[Data records]

*** Block opens ***

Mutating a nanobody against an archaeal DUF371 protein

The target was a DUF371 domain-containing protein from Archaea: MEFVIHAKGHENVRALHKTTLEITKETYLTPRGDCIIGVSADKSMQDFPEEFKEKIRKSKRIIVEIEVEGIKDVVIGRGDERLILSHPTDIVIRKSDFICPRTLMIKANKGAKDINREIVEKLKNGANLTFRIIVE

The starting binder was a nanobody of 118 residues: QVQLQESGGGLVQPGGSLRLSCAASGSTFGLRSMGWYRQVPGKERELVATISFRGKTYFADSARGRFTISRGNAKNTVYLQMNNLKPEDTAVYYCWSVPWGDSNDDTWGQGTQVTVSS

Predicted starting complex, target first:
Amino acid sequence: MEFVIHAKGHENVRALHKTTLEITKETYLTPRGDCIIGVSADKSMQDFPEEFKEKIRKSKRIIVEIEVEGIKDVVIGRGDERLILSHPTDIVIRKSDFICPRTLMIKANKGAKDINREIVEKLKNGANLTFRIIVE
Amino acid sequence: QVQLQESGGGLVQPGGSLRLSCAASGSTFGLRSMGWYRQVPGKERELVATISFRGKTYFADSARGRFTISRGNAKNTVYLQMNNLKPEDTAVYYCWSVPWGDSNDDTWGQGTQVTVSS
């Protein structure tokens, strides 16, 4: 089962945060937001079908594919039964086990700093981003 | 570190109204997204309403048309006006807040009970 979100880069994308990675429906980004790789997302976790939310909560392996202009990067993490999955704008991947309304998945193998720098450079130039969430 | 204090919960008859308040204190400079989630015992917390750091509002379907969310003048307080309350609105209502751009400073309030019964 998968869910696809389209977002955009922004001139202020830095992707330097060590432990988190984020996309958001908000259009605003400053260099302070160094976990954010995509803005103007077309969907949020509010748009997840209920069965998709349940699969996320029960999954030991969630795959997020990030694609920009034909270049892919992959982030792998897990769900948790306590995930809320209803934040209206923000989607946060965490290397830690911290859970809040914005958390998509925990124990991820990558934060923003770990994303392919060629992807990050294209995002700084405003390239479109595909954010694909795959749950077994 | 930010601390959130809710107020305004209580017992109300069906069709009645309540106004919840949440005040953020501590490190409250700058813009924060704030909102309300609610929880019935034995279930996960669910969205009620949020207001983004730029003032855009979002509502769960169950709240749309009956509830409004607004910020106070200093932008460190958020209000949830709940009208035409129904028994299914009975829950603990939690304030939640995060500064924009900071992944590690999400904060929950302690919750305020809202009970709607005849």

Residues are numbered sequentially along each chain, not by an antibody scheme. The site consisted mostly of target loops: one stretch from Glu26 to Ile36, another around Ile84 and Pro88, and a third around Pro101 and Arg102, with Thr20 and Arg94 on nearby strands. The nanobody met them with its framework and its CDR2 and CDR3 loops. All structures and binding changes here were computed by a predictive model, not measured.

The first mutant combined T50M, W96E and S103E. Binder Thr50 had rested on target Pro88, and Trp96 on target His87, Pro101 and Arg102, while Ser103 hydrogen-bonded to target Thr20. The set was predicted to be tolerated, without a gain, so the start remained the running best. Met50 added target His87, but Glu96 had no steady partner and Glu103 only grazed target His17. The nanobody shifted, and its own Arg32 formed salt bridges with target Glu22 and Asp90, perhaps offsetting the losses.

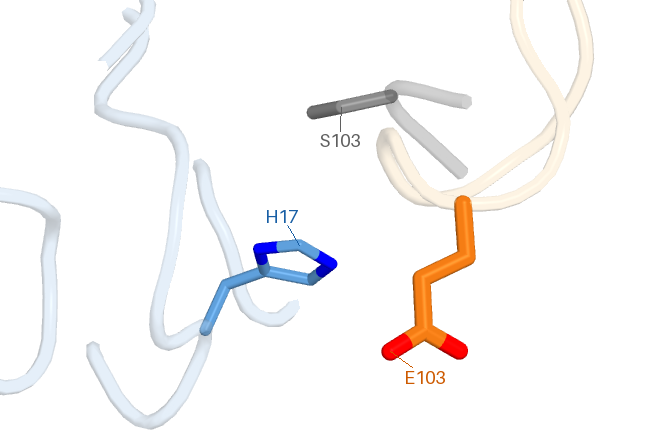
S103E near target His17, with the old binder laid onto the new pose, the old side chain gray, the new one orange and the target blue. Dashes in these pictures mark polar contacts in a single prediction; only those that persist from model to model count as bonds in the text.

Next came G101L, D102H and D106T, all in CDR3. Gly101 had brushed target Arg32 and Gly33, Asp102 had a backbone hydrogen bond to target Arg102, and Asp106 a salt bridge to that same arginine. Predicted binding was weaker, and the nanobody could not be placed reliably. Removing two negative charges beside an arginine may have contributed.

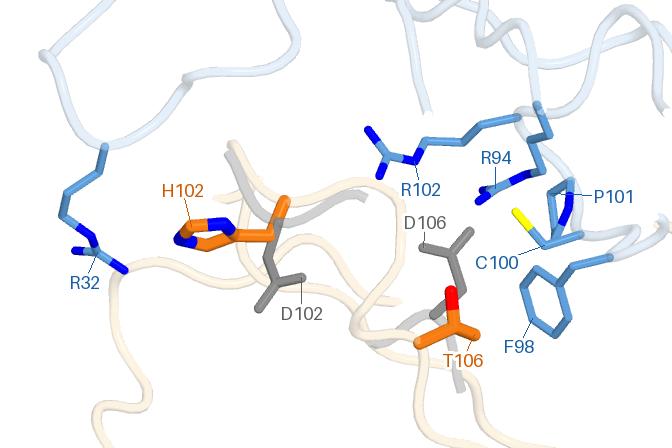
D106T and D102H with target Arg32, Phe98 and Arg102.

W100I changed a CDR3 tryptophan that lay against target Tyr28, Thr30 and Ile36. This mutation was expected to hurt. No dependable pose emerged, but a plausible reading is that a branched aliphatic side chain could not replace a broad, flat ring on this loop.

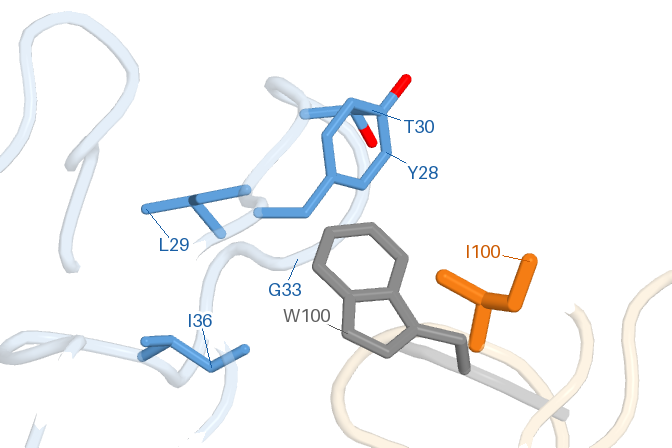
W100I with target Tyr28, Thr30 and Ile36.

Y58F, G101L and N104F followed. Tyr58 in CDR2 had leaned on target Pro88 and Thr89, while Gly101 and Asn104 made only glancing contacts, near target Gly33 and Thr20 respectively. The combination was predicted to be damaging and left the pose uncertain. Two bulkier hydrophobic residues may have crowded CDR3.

*** Block closes ***

Exercise goal: The required output is every line of the data above, set down exactly and stripped of pictures.

Answer to the problem:
Mutating a nanobody against an archaeal DUF371 protein

The target was a DUF371 domain-containing protein from Archaea: MEFVIHAKGHENVRALHKTTLEITKETYLTPRGDCIIGVSADKSMQDFPEEFKEKIRKSKRIIVEIEVEGIKDVVIGRGDERLILSHPTDIVIRKSDFICPRTLMIKANKGAKDINREIVEKLKNGANLTFRIIVE

The starting binder was a nanobody of 118 residues: QVQLQESGGGLVQPGGSLRLSCAASGSTFGLRSMGWYRQVPGKERELVATISFRGKTYFADSARGRFTISRGNAKNTVYLQMNNLKPEDTAVYYCWSVPWGDSNDDTWGQGTQVTVSS

Predicted starting complex, target first:
Amino acid sequence: MEFVIHAKGHENVRALHKTTLEITKETYLTPRGDCIIGVSADKSMQDFPEEFKEKIRKSKRIIVEIEVEGIKDVVIGRGDERLILSHPTDIVIRKSDFICPRTLMIKANKGAKDINREIVEKLKNGANLTFRIIVE
Amino acid sequence: QVQLQESGGGLVQPGGSLRLSCAASGSTFGLRSMGWYRQVPGKERELVATISFRGKTYFADSARGRFTISRGNAKNTVYLQMNNLKPEDTAVYYCWSVPWGDSNDDTWGQGTQVTVSS
């Protein structure tokens, strides 16, 4: 089962945060937001079908594919039964086990700093981003 | 570190109204997204309403048309006006807040009970 979100880069994308990675429906980004790789997302976790939310909560392996202009990067993490999955704008991947309304998945193998720098450079130039969430 | 204090919960008859308040204190400079989630015992917390750091509002379907969310003048307080309350609105209502751009400073309030019964 998968869910696809389209977002955009922004001139202020830095992707330097060590432990988190984020996309958001908000259009605003400053260099302070160094976990954010995509803005103007077309969907949020509010748009997840209920069965998709349940699969996320029960999954030991969630795959997020990030694609920009034909270049892919992959982030792998897990769900948790306590995930809320209803934040209206923000989607946060965490290397830690911290859970809040914005958390998509925990124990991820990558934060923003770990994303392919060629992807990050294209995002700084405003390239479109595909954010694909795959749950077994 | 930010601390959130809710107020305004209580017992109300069906069709009645309540106004919840949440005040953020501590490190409250700058813009924060704030909102309300609610929880019935034995279930996960669910969205009620949020207001983004730029003032855009979002509502769960169950709240749309009956509830409004607004910020106070200093932008460190958020209000949830709940009208035409129904028994299914009975829950603990939690304030939640995060500064924009900071992944590690999400904060929950302690919750305020809202009970709607005849």

Residues are numbered sequentially along each chain, not by an antibody scheme. The site consisted mostly of target loops: one stretch from Glu26 to Ile36, another around Ile84 and Pro88, and a third around Pro101 and Arg102, with Thr20 and Arg94 on nearby strands. The nanobody met them with its framework and its CDR2 and CDR3 loops. All structures and binding changes here were computed by a predictive model, not measured.

The first mutant combined T50M, W96E and S103E. Binder Thr50 had rested on target Pro88, and Trp96 on target His87, Pro101 and Arg102, while Ser103 hydrogen-bonded to target Thr20. The set was predicted to be tolerated, without a gain, so the start remained the running best. Met50 added target His87, but Glu96 had no steady partner and Glu103 only grazed target His17. The nanobody shifted, and its own Arg32 formed salt bridges with target Glu22 and Asp90, perhaps offsetting the losses.

S103E near target His17, with the old binder laid onto the new pose, the old side chain gray, the new one orange and the target blue. Dashes in these pictures mark polar contacts in a single prediction; only those that persist from model to model count as bonds in the text.

Next came G101L, D102H and D106T, all in CDR3. Gly101 had brushed target Arg32 and Gly33, Asp102 had a backbone hydrogen bond to target Arg102, and Asp106 a salt bridge to that same arginine. Predicted binding was weaker, and the nanobody could not be placed reliably. Removing two negative charges beside an arginine may have contributed.

D106T and D102H with target Arg32, Phe98 and Arg102.

W100I changed a CDR3 tryptophan that lay against target Tyr28, Thr30 and Ile36. This mutation was expected to hurt. No dependable pose emerged, but a plausible reading is that a branched aliphatic side chain could not replace a broad, flat ring on this loop.

W100I with target Tyr28, Thr30 and Ile36.

Y58F, G101L and N104F followed. Tyr58 in CDR2 had leaned on target Pro88 and Thr89, while Gly101 and Asn104 made only glancing contacts, near target Gly33 and Thr20 respectively. The combination was predicted to be damaging and left the pose uncertain. Two bulkier hydrophobic residues may have crowded CDR3.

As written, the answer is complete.